Below are records; please set down exactly the lines from the first through the one containing "Starting nanobody, numbered".

Recorded data
=== Begin Enclosure ===

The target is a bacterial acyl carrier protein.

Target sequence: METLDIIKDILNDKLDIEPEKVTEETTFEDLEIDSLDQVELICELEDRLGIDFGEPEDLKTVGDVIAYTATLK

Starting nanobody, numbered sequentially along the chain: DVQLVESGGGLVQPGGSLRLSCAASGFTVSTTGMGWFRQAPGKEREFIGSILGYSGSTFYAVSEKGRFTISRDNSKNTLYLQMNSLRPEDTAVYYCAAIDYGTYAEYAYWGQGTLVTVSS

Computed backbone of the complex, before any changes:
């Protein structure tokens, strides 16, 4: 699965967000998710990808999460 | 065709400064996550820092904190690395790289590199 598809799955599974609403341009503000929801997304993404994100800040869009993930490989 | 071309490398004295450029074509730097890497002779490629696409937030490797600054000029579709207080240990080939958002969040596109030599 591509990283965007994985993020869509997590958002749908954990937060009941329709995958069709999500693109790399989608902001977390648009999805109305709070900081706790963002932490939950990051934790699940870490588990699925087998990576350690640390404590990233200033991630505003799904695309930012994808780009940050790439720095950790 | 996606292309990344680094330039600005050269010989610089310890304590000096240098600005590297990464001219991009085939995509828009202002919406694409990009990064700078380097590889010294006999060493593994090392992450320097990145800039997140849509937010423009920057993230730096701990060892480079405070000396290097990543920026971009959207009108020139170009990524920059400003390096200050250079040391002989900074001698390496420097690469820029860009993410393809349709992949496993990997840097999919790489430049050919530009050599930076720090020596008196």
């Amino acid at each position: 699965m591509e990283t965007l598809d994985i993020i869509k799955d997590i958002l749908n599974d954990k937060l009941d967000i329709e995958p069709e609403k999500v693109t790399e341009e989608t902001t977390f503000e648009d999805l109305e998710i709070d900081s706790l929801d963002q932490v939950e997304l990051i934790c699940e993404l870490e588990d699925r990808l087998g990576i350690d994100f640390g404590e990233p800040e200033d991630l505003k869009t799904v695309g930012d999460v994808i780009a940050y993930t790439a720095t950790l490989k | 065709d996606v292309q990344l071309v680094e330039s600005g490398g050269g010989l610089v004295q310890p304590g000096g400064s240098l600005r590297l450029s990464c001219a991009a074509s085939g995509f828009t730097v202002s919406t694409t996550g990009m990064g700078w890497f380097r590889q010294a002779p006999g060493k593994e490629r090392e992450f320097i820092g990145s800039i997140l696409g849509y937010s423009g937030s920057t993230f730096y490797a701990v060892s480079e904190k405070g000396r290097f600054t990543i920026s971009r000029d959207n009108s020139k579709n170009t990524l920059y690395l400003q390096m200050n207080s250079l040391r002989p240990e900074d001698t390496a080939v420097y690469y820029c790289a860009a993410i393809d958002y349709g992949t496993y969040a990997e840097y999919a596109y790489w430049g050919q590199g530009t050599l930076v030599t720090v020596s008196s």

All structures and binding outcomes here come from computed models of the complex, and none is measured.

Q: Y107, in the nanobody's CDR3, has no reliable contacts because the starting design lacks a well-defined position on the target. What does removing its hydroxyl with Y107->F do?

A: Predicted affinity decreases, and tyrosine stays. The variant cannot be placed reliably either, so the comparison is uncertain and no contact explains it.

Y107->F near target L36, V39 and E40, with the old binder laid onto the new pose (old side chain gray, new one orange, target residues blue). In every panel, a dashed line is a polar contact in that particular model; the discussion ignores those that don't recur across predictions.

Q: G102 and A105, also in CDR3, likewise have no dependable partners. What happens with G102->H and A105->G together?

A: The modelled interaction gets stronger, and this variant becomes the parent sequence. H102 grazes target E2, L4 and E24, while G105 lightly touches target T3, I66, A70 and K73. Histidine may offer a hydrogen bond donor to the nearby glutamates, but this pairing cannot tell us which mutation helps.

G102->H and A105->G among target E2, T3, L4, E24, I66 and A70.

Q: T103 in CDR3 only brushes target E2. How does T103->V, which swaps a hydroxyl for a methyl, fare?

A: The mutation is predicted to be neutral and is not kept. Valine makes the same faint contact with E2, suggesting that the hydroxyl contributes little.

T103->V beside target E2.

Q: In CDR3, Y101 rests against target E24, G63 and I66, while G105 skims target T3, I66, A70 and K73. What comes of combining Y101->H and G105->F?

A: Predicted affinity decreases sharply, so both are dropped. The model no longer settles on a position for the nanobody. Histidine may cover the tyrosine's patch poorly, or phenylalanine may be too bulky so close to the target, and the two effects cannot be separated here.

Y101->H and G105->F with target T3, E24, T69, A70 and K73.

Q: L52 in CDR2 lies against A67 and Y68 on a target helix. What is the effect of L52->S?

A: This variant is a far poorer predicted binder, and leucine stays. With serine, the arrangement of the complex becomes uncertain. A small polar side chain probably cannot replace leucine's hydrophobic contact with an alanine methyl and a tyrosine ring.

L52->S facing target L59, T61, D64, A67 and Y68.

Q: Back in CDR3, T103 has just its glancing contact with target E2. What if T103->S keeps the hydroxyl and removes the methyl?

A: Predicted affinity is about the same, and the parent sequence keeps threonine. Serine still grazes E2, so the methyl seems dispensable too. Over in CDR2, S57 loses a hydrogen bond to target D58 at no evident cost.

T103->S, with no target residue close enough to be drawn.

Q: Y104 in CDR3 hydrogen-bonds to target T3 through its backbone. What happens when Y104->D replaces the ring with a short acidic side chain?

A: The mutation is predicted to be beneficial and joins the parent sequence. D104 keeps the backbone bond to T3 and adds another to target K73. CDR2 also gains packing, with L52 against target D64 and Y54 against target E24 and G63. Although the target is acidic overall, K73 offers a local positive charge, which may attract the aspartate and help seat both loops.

=== End Enclosure ===

TASK RESULT
The target is a bacterial acyl carrier protein.

Target sequence: METLDIIKDILNDKLDIEPEKVTEETTFEDLEIDSLDQVELICELEDRLGIDFGEPEDLKTVGDVIAYTATLK

Starting nanobody, numbered sequentially along the chain: DVQLVESGGGLVQPGGSLRLSCAASGFTVSTTGMGWFRQAPGKEREFIGSILGYSGSTFYAVSEKGRFTISRDNSKNTLYLQMNSLRPEDTAVYYCAAIDYGTYAEYAYWGQGTLVTVSS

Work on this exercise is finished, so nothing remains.